Lebensweise und Ernährungssicherheit der lokalen Bevölkerung sind durch das Minenprojekt gefährdet. Foto: Bobby Timonera, Fastenopfer

Noch ist das Bergbauprojekt in Tampakan auf der südphilippinischen Insel Mindanao in der Erkundungsphase; erst ab 2019 soll mit der Metallausbeutung begonnen werden. Aber dann massiv: 375 000 Tonnen Kupfer und 11,2 Tonnen Gold sollen pro Jahr abgebaut werden – und das während siebzehn Jahren. Mit fünf Milliarden US-Dollar ist das die wohl grösste ausländische Direktinvestition auf den Philippinen und eines der grössten Minenprojekte der Welt.

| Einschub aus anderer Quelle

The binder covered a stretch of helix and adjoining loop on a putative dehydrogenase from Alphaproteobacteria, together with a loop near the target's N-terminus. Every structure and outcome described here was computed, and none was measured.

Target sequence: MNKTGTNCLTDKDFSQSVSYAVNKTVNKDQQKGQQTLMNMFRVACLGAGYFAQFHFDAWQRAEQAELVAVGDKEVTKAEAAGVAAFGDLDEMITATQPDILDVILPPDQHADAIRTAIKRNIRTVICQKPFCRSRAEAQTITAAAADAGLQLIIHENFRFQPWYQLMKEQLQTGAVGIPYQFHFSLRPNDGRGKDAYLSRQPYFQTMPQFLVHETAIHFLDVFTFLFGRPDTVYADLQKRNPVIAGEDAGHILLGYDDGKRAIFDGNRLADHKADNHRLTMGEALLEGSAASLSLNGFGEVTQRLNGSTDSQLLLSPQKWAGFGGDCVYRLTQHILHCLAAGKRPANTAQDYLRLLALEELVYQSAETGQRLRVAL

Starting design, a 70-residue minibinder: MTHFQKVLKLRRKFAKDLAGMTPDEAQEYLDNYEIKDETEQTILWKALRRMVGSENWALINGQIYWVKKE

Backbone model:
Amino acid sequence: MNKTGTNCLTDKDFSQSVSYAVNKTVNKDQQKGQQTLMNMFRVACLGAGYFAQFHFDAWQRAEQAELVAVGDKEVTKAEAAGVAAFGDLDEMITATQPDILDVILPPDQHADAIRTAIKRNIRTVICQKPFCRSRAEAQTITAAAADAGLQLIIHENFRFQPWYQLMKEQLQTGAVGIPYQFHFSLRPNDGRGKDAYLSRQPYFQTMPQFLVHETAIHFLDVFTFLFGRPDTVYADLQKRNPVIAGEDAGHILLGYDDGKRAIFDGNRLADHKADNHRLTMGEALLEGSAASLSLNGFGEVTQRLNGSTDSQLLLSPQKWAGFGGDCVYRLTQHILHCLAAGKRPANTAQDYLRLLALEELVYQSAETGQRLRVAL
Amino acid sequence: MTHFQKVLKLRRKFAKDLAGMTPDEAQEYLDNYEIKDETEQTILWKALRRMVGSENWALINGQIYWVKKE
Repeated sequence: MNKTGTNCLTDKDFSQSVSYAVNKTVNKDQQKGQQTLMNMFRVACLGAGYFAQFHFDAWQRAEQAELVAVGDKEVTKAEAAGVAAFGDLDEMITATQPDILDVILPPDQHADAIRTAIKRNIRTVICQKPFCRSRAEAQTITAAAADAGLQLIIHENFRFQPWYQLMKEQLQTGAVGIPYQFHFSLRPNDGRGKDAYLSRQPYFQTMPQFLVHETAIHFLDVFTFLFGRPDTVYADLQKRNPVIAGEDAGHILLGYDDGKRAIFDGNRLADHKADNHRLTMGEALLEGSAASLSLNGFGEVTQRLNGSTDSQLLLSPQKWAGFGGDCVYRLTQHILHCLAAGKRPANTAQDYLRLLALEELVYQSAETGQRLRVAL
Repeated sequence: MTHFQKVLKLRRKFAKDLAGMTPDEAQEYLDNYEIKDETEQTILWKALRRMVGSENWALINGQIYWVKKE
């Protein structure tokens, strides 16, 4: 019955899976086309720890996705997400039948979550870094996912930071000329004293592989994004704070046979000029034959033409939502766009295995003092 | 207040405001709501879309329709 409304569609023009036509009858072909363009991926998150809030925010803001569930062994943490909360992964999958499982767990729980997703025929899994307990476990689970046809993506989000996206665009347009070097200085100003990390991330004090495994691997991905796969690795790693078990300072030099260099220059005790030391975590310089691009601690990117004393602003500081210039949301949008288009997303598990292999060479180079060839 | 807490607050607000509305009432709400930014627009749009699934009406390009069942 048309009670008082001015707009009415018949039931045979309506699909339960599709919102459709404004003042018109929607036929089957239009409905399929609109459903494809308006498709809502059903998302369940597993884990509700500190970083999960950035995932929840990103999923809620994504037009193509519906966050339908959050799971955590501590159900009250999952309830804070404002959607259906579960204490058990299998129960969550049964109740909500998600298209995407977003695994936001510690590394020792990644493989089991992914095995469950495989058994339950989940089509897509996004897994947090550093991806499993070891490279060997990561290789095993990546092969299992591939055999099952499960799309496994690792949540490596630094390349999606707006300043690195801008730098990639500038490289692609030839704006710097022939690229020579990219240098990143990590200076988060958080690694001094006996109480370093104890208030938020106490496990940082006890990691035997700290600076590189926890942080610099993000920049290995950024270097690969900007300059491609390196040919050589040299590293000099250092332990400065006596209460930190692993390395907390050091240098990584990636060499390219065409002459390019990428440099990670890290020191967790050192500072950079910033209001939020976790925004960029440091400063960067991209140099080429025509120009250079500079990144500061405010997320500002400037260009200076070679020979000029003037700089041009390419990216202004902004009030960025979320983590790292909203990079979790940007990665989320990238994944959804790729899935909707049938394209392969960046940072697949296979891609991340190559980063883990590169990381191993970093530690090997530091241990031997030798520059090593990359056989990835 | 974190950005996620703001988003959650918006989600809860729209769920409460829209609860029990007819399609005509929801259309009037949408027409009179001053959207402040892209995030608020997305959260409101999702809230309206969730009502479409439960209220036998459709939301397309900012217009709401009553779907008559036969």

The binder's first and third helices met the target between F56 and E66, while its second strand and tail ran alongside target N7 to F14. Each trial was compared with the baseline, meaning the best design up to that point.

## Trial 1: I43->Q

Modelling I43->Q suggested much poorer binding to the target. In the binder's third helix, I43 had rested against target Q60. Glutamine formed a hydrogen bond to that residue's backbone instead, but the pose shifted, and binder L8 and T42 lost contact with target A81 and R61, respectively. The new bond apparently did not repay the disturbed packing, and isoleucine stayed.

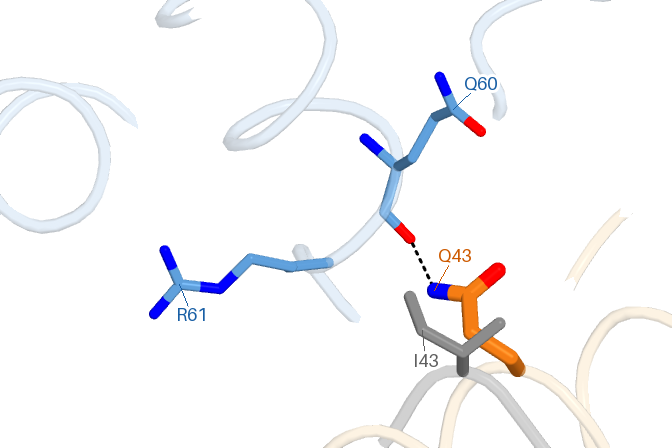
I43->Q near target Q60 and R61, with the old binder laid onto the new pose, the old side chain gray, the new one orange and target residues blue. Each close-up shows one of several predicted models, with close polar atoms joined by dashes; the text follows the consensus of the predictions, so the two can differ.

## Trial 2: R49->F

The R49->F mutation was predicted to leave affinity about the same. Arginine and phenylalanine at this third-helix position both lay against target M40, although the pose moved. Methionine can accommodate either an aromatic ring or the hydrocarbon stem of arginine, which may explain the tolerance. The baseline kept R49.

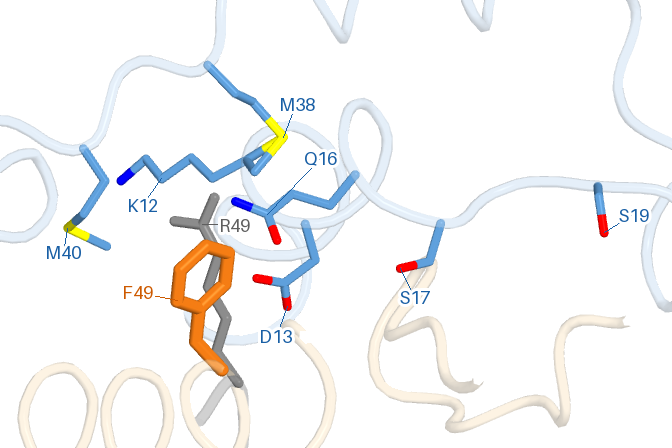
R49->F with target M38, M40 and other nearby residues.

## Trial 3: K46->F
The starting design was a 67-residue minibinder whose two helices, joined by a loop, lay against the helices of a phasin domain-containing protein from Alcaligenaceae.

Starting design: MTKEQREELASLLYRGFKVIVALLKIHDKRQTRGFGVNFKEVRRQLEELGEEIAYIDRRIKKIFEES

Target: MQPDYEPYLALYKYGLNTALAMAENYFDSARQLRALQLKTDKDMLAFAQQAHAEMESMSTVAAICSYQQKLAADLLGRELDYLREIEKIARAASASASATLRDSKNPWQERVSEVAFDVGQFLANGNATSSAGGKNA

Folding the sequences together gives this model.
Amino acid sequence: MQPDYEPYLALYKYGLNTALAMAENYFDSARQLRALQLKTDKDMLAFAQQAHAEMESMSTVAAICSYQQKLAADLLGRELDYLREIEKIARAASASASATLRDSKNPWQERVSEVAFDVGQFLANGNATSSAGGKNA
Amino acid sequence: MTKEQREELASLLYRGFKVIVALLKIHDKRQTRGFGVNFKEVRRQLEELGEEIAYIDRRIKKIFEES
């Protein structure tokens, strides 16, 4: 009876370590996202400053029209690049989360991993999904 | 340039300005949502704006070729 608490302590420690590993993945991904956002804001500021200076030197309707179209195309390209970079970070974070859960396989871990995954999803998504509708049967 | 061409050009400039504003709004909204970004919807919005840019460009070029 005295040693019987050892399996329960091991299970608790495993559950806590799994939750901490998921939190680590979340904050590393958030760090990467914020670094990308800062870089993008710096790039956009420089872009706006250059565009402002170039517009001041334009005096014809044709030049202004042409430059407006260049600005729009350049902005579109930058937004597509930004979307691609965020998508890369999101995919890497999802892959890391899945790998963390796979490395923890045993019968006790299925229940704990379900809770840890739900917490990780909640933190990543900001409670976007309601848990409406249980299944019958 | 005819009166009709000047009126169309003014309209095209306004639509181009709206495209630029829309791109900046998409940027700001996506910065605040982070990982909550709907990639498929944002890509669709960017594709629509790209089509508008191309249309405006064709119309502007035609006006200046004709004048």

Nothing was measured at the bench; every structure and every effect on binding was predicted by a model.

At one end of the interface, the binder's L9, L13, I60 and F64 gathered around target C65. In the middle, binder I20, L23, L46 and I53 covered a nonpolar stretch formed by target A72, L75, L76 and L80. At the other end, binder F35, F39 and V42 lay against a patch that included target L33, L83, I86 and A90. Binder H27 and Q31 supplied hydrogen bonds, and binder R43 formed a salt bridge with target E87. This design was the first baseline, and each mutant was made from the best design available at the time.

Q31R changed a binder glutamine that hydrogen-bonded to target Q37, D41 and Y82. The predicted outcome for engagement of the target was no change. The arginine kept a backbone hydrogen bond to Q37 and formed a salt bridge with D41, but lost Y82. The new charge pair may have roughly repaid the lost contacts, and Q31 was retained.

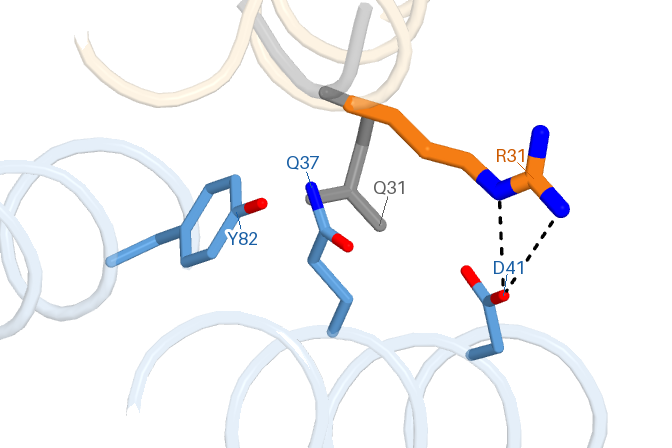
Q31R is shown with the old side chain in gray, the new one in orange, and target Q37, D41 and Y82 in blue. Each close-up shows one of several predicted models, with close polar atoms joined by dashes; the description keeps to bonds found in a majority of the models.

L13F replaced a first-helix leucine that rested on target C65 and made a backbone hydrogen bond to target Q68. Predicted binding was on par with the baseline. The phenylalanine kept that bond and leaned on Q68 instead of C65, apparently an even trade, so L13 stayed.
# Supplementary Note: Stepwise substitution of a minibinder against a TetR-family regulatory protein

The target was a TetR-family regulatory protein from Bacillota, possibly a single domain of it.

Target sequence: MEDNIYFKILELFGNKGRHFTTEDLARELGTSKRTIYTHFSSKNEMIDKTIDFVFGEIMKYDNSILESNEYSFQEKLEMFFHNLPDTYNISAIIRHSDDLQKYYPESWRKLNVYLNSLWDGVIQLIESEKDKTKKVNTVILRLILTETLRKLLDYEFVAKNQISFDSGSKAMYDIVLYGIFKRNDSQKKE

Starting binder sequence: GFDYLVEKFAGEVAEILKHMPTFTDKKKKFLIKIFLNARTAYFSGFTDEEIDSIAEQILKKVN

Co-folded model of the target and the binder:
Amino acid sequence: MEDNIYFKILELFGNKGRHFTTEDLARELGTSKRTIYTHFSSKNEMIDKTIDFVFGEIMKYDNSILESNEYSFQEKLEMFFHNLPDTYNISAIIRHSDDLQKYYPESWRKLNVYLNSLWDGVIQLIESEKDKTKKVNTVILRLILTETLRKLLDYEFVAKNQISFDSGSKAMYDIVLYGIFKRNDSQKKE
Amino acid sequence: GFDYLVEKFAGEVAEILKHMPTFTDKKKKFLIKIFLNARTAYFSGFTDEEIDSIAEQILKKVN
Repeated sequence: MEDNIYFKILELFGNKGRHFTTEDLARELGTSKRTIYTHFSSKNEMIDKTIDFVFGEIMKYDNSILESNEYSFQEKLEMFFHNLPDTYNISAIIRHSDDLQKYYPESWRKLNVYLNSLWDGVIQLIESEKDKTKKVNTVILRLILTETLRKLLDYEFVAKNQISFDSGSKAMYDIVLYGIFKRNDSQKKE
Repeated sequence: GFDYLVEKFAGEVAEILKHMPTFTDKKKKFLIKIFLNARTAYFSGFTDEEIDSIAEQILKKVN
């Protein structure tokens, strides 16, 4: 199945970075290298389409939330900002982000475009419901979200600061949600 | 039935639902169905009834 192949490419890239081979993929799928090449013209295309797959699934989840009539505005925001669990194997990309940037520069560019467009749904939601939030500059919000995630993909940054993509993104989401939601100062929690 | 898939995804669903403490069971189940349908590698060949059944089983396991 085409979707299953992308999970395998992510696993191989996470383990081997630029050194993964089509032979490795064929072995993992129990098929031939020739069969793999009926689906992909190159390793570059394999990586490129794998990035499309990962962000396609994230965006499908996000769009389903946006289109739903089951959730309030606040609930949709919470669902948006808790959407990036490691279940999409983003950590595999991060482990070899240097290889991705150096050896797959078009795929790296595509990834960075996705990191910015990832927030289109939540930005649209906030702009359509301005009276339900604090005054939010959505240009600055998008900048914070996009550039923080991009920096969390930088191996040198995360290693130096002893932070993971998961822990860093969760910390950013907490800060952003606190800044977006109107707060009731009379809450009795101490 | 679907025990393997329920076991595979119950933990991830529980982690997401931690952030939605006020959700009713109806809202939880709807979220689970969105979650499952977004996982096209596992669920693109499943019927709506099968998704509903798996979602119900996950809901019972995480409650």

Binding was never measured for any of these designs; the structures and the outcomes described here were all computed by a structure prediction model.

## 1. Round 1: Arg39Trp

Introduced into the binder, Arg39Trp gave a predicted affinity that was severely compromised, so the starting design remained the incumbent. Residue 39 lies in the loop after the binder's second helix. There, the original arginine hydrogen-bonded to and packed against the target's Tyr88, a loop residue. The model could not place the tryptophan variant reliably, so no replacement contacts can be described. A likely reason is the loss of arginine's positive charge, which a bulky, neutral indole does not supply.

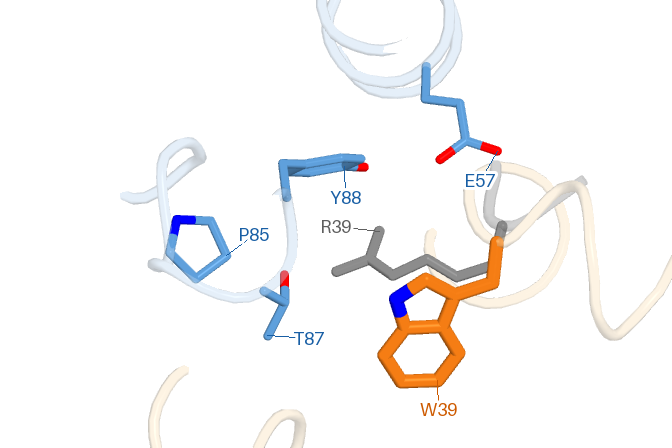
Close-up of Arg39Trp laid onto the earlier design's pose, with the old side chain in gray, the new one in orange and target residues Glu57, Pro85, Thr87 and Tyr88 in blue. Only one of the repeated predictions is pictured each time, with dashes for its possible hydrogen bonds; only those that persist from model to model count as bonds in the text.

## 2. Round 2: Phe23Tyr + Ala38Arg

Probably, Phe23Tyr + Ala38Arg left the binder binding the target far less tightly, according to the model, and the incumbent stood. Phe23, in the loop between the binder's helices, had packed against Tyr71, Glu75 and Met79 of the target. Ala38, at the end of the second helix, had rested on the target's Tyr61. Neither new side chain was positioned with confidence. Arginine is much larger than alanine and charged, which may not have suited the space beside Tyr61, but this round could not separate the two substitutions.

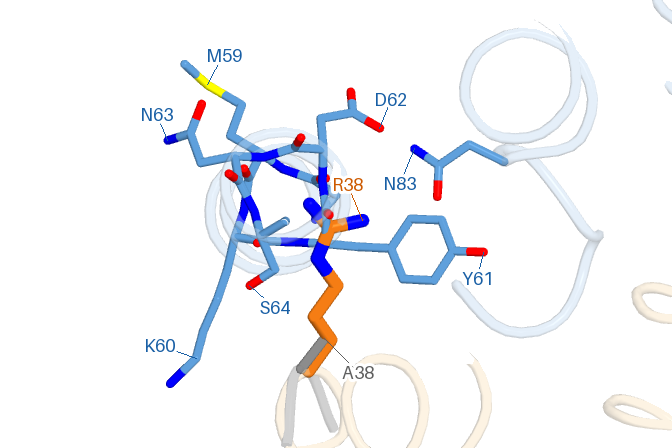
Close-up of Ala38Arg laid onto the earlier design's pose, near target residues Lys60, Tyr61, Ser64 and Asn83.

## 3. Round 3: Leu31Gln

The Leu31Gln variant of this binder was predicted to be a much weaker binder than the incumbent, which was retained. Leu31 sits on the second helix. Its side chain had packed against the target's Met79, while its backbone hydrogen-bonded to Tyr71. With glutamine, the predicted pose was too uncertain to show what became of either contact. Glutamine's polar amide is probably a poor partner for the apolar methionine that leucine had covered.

Doch bereits jetzt ist das Projekt ein Lehrstück des Rohstoffparadoxes – ein weiteres Beispiel, wie die Bevölkerung eines ressourcen- und konfliktreichen Gebiets zwischen den Interessen globaler Unternehmen und lokaler Eliten aufgerieben wird. Lange vor der operationellen Phase haben die zunehmenden Konflikte mindestens acht Todesopfer gefordert. Gemäss philippinischen Zeitungsberichten kommt es immer wieder zu Kämpfen zwischen bewaffneten Indigenengruppen und dem Militär. Aufsehen erregte ein Gewaltverbrechen im letzten Oktober, bei dem Soldaten die Ehefrau und zwei Söhne eines flüchtigen militanten Indigenenführers erschossen hatten.

Zentralregierung gegen Provinz

«Die Philippinen haben eine lange, dunkle Geschichte des Rohstoffabbaus», sagt Gillarme Joy Pelino. Der katholische Pfarrer leitet das Social Action Center der Diözese Marbel, in der grosse Teile des 96 Quadratkilometer umfassenden Minenprojekts liegen. Pelino setzt sich seit Jahren vehement für die indigene und arme Bevölkerung der Region ein. «Es ist eine totale Liberalisierung des Rohstoffsektors, von der im Land nur eine kleine Elite profitiert», sagt der zierliche 33-Jährige, «denn eine Industriepolitik, mit der lokale Produktionsstätten und Arbeitsplätze geschaffen würden, existiert nicht.»

Seit Jahrzehnten verkündet die Regierung in der weit entfernten Hauptstadt Manila, der Rohstoffsektor sei ein zentraler Pfeiler der wirtschaftlichen und sozialen Entwicklung – obwohl der Bergbau 2011 gerade mal 1 Prozent zur Wirtschaftsleistung und gar nur 0,6 Prozent zur Gesamtbeschäftigung beitrug. Die Regierungsstellen ebneten denn auch diesem gigantischen Bergbauprojekt den Weg: mit Steuererleichterungen, lascher Anwendung von Umweltschutzbestimmungen, Vernachlässigung der Indigenenrechte bis hin zu militärischem Schutz des Projekts.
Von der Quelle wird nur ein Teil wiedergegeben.